## WORK ITEM
Report how many lines in the entries below have the word "laid" in them, and give no other words.

## DATA RECORDS

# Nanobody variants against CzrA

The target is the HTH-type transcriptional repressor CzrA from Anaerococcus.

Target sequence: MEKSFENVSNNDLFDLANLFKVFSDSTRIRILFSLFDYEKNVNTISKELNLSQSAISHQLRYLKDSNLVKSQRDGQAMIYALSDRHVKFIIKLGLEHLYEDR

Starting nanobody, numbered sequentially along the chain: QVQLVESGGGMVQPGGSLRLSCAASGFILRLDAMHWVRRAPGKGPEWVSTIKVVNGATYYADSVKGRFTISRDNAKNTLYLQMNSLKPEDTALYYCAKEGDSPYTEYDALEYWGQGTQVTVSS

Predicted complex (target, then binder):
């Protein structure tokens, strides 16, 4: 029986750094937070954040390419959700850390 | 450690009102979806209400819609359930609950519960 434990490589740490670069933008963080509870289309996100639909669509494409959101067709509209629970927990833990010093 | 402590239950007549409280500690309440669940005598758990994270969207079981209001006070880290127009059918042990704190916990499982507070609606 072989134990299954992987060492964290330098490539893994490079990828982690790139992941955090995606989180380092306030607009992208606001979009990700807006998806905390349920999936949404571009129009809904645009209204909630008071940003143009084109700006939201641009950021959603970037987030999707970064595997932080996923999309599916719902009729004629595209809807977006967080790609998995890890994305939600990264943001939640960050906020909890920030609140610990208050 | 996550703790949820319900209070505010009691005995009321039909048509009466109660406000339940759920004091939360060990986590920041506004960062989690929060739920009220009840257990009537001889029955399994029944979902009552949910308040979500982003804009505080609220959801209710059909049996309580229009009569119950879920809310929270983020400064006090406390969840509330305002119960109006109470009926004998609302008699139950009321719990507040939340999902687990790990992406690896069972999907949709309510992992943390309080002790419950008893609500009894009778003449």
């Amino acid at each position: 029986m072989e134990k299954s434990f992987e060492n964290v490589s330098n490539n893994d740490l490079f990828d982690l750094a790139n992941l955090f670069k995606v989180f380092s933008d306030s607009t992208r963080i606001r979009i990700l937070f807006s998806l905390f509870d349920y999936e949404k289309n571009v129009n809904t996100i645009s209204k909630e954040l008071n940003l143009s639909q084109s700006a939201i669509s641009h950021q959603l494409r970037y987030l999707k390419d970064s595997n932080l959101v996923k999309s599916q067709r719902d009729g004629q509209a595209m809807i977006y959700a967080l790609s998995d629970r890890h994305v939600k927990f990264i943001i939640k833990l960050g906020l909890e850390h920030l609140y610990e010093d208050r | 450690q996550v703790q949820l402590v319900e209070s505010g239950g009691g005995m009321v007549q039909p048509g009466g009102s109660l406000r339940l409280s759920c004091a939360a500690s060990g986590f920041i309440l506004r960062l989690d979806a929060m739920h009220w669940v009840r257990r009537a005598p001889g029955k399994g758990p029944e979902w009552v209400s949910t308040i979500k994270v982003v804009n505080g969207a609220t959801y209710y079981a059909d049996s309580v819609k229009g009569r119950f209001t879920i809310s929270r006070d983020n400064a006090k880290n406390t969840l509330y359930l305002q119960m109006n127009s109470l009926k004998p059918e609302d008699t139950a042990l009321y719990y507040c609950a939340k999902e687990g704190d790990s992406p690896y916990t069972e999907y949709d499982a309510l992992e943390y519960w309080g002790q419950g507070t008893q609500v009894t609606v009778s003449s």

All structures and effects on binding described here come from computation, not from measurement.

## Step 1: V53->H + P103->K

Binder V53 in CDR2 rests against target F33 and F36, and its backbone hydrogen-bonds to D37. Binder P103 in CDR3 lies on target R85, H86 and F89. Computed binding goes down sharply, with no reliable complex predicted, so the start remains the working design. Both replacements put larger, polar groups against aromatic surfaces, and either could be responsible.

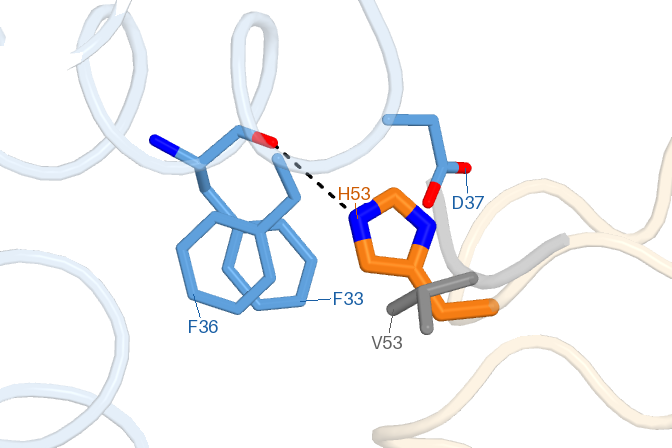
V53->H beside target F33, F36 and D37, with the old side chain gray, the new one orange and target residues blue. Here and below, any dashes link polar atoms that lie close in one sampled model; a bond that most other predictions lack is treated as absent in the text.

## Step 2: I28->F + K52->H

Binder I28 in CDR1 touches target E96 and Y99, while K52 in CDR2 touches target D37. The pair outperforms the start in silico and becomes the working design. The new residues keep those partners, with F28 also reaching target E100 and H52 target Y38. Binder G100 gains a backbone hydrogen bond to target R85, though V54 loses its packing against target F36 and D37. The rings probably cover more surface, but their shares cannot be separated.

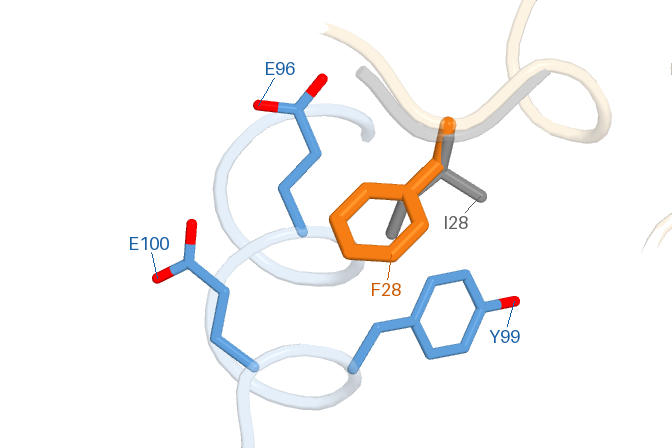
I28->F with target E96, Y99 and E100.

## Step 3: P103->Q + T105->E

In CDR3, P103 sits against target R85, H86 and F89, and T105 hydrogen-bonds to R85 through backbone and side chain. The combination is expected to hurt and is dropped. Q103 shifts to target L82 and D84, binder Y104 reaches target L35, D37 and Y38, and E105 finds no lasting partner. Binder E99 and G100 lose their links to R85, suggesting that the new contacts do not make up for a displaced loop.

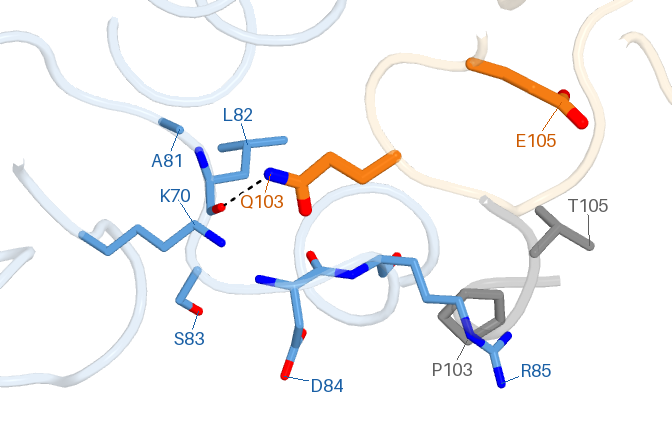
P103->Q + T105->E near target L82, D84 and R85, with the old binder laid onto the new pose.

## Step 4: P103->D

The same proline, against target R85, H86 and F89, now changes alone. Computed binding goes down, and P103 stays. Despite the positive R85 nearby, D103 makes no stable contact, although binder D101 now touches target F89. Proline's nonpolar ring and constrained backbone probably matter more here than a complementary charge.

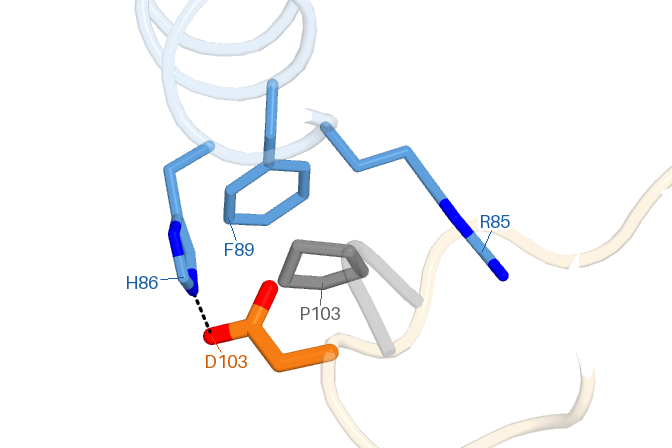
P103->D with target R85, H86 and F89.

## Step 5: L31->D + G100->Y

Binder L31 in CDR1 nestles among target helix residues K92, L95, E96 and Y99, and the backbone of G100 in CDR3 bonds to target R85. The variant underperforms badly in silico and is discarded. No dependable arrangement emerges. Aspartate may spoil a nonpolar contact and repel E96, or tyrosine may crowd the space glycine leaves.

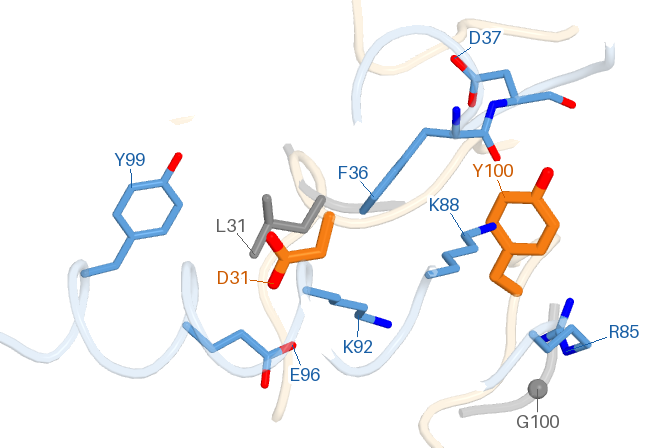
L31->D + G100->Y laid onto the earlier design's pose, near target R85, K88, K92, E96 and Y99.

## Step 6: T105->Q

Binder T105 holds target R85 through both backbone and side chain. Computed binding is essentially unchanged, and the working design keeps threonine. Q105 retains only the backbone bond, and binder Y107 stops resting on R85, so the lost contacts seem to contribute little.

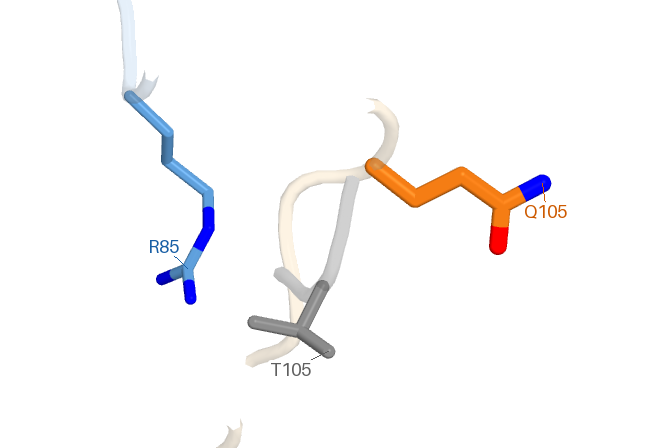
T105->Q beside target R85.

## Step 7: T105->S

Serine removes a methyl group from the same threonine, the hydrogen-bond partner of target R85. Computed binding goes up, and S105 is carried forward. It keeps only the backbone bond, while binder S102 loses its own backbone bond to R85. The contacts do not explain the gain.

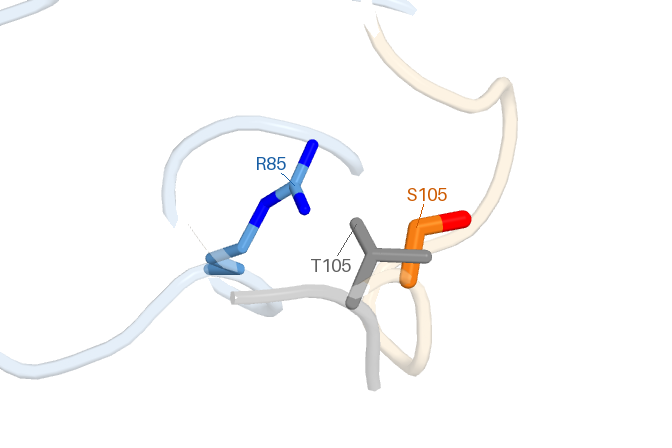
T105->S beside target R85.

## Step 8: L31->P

## EXERCISE ANSWER
2